For every line in the data below that contains "mutant", copy the line.

++++++++++

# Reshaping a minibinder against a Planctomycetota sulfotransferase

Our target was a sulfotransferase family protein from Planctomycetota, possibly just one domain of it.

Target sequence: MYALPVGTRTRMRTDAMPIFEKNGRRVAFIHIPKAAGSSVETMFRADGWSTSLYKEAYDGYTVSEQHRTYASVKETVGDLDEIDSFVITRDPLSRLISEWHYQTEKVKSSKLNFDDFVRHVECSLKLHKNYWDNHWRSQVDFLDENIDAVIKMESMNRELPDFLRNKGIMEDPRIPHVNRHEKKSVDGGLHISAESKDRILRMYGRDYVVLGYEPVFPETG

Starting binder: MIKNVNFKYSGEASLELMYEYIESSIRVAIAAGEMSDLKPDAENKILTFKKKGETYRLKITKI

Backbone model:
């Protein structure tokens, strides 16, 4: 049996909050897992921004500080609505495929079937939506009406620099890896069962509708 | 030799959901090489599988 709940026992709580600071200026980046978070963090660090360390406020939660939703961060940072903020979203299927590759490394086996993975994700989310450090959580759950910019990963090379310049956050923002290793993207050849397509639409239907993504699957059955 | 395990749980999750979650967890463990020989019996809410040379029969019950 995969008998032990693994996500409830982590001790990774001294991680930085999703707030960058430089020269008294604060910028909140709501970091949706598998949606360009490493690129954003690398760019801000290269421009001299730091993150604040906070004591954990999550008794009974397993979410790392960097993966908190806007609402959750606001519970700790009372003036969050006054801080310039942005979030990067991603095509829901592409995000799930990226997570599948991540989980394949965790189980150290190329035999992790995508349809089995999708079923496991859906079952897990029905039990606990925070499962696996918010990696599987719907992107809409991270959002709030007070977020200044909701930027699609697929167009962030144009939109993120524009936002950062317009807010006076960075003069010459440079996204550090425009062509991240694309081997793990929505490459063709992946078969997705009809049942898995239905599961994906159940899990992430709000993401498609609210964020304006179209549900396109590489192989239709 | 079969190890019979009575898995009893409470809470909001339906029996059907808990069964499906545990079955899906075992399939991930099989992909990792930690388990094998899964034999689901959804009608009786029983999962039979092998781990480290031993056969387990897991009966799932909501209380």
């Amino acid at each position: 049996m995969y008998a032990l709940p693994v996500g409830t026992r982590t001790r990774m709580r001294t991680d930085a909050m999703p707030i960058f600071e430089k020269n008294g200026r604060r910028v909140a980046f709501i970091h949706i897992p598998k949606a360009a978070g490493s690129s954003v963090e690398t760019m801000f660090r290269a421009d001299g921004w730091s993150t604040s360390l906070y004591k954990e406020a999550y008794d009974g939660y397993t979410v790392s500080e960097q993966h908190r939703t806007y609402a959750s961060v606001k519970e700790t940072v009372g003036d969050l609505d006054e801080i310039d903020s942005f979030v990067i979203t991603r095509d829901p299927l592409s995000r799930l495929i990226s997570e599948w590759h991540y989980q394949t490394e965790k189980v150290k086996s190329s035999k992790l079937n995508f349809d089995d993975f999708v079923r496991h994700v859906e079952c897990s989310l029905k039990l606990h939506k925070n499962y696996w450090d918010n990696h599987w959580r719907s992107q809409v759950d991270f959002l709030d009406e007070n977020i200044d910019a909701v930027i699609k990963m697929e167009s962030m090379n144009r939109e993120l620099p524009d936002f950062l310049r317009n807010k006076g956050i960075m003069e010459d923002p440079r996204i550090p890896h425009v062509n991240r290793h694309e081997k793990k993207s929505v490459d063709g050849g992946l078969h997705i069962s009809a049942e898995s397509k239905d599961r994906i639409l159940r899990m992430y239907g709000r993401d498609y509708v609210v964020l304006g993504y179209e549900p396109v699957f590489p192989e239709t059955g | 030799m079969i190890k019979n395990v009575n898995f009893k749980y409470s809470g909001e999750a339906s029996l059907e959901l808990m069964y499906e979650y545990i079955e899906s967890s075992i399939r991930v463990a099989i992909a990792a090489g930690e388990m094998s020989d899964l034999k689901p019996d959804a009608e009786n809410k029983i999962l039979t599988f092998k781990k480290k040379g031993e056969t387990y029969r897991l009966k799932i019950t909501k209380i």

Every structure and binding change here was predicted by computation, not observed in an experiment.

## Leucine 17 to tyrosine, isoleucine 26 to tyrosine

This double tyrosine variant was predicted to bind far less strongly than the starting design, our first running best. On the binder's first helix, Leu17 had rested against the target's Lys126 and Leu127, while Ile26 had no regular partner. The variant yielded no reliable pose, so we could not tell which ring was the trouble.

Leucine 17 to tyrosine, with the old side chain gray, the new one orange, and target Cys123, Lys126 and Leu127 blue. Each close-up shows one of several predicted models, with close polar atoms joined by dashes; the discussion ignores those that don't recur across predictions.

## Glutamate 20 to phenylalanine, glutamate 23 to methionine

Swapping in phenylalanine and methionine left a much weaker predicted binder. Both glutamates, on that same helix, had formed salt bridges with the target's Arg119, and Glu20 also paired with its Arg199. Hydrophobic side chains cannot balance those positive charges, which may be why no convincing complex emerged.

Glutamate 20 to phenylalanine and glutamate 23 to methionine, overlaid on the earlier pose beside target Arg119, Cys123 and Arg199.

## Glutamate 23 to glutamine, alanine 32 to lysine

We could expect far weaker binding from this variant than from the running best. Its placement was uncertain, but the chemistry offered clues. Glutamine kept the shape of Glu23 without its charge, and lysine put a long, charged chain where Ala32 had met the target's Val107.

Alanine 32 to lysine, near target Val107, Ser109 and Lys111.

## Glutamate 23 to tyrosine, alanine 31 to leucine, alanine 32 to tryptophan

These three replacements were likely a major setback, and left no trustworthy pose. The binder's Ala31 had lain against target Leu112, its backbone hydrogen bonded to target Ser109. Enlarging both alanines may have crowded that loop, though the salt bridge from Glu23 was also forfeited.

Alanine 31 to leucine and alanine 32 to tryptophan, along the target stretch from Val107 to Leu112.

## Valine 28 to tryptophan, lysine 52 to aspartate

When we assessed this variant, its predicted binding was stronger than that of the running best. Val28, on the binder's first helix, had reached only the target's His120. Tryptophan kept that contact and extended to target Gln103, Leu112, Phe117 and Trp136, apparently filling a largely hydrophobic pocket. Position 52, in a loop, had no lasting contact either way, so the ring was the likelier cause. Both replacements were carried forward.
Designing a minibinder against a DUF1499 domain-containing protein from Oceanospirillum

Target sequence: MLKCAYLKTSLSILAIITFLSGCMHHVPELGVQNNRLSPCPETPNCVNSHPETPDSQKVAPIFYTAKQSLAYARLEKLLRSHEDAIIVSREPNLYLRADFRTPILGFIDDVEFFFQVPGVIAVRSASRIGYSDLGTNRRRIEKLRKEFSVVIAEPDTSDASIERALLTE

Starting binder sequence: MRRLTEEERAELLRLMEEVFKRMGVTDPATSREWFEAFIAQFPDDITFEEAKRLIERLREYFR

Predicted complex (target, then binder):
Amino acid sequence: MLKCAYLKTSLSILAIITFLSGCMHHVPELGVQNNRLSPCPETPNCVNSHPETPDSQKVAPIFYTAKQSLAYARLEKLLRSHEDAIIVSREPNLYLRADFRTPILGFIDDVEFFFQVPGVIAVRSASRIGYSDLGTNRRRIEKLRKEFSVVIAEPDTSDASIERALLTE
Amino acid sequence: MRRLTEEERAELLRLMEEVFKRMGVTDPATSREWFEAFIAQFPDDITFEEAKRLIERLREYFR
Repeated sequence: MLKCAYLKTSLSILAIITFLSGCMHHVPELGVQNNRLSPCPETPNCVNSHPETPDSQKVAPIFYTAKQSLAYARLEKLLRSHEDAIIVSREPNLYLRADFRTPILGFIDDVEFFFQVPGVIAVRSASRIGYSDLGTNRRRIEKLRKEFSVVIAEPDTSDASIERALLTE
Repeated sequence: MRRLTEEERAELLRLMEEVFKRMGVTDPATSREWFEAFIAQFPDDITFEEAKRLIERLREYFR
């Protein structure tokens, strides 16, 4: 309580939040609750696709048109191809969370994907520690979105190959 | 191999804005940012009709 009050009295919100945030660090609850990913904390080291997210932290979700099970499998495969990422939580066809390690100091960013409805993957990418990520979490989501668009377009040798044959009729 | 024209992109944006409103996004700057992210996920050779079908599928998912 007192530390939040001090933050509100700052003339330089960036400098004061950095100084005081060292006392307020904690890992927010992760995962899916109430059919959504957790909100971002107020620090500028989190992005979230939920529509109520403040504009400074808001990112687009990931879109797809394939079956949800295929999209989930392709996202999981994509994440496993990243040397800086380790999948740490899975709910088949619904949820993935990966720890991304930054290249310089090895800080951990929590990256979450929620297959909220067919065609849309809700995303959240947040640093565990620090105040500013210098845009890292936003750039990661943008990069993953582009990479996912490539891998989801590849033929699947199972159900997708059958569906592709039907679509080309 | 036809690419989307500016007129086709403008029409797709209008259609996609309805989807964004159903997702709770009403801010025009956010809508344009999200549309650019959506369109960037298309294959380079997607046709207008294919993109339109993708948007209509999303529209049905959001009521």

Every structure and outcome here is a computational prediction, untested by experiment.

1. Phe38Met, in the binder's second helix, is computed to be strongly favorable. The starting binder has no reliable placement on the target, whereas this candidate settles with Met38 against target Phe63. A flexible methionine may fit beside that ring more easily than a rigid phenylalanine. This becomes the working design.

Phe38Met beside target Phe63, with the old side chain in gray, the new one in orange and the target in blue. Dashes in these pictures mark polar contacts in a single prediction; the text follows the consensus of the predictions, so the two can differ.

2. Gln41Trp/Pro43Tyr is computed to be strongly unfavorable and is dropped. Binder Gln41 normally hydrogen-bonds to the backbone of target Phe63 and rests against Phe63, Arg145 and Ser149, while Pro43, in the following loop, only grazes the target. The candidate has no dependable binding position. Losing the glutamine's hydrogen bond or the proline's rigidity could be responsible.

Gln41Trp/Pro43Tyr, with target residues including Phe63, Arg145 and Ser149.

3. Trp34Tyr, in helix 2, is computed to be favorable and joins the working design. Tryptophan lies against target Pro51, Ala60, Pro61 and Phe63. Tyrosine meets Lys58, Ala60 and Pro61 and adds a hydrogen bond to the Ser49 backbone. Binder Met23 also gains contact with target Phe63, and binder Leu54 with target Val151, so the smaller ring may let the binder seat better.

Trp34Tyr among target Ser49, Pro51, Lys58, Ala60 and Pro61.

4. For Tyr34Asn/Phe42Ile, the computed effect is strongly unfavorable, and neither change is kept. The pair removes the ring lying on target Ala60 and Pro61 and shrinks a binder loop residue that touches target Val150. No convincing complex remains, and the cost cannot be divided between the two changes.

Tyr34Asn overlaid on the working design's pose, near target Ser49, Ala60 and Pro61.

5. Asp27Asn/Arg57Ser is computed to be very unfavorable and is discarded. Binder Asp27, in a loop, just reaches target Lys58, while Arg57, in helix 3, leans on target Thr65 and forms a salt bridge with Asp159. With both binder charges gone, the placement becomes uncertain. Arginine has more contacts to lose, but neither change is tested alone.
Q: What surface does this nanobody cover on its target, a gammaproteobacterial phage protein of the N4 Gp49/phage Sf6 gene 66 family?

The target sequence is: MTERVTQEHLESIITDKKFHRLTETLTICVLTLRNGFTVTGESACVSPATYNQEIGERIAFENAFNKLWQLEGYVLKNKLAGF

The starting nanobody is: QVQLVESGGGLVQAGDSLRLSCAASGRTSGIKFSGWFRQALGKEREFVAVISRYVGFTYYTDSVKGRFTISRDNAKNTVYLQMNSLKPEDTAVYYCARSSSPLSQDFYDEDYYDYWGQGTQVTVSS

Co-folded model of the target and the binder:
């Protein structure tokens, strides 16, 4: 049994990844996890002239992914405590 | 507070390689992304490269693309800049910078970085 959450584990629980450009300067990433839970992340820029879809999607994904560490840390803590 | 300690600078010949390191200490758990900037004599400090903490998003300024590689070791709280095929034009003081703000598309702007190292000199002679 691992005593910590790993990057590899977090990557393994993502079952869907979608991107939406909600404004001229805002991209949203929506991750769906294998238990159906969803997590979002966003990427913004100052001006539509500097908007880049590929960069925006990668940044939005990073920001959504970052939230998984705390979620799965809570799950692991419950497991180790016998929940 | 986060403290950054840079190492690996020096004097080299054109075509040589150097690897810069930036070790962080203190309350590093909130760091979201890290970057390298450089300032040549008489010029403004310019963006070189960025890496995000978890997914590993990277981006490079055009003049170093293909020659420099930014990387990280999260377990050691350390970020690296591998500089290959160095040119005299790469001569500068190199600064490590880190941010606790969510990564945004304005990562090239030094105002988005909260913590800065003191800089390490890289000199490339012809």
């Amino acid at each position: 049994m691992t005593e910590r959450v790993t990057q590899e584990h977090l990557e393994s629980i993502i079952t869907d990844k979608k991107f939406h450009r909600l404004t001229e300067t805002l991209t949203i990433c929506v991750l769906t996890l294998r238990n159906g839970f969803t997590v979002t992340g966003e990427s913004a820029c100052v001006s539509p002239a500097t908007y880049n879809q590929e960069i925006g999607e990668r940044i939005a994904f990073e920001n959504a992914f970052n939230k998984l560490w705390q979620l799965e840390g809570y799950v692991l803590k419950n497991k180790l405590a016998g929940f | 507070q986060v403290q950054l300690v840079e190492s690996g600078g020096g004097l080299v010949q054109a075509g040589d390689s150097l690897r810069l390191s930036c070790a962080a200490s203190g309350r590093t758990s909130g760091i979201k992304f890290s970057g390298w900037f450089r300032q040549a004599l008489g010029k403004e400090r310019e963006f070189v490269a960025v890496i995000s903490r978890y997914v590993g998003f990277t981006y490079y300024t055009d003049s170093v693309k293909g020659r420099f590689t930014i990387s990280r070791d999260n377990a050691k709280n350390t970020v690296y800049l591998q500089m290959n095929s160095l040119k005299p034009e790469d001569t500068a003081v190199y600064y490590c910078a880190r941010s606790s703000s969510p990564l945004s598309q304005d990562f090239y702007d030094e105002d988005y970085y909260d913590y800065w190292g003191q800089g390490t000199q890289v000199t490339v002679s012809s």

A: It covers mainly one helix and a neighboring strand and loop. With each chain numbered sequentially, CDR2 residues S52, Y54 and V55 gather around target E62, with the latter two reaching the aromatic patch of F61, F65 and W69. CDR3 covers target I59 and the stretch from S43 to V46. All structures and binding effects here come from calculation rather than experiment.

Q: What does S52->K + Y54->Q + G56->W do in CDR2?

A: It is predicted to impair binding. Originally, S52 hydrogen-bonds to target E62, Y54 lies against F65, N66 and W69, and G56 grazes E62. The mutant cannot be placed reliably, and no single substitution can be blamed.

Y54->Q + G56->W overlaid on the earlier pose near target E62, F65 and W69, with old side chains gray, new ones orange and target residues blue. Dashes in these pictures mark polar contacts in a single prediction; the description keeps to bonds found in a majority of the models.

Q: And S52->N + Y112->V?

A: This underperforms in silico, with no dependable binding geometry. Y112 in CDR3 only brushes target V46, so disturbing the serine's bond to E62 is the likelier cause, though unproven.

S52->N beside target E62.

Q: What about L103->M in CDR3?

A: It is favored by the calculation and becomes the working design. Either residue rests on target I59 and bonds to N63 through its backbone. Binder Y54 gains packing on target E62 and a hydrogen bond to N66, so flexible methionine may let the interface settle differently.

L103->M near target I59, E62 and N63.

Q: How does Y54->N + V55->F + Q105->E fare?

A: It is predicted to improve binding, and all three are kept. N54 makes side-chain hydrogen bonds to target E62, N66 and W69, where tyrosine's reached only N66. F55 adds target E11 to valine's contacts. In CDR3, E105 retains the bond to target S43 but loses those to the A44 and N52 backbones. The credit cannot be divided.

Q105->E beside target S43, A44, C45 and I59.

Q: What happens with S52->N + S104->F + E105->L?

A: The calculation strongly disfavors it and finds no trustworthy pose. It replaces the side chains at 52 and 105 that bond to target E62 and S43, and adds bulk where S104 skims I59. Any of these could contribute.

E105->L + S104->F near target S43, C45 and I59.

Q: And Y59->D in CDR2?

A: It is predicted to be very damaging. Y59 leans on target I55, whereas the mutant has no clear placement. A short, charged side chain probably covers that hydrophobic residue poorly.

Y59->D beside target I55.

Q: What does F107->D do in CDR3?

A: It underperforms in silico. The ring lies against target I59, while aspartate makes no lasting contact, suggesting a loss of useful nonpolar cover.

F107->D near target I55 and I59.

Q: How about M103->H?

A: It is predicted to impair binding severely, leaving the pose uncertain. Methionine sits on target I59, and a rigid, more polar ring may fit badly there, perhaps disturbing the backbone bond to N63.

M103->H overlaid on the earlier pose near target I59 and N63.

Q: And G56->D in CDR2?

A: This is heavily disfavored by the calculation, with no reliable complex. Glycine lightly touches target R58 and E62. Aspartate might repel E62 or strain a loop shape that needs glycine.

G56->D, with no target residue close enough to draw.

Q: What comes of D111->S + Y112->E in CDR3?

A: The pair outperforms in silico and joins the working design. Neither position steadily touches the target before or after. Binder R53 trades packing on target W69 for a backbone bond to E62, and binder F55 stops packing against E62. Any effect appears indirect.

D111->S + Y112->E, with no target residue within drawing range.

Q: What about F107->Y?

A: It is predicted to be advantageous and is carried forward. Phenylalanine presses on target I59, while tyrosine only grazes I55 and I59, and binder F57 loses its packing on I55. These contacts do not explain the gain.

++++++++++

> [EXERCISE RESPONSE]
A: It is predicted to impair binding. Originally, S52 hydrogen-bonds to target E62, Y54 lies against F65, N66 and W69, and G56 grazes E62. The mutant cannot be placed reliably, and no single substitution can be blamed.
A: It is predicted to be very damaging. Y59 leans on target I55, whereas the mutant has no clear placement. A short, charged side chain probably covers that hydrophobic residue poorly.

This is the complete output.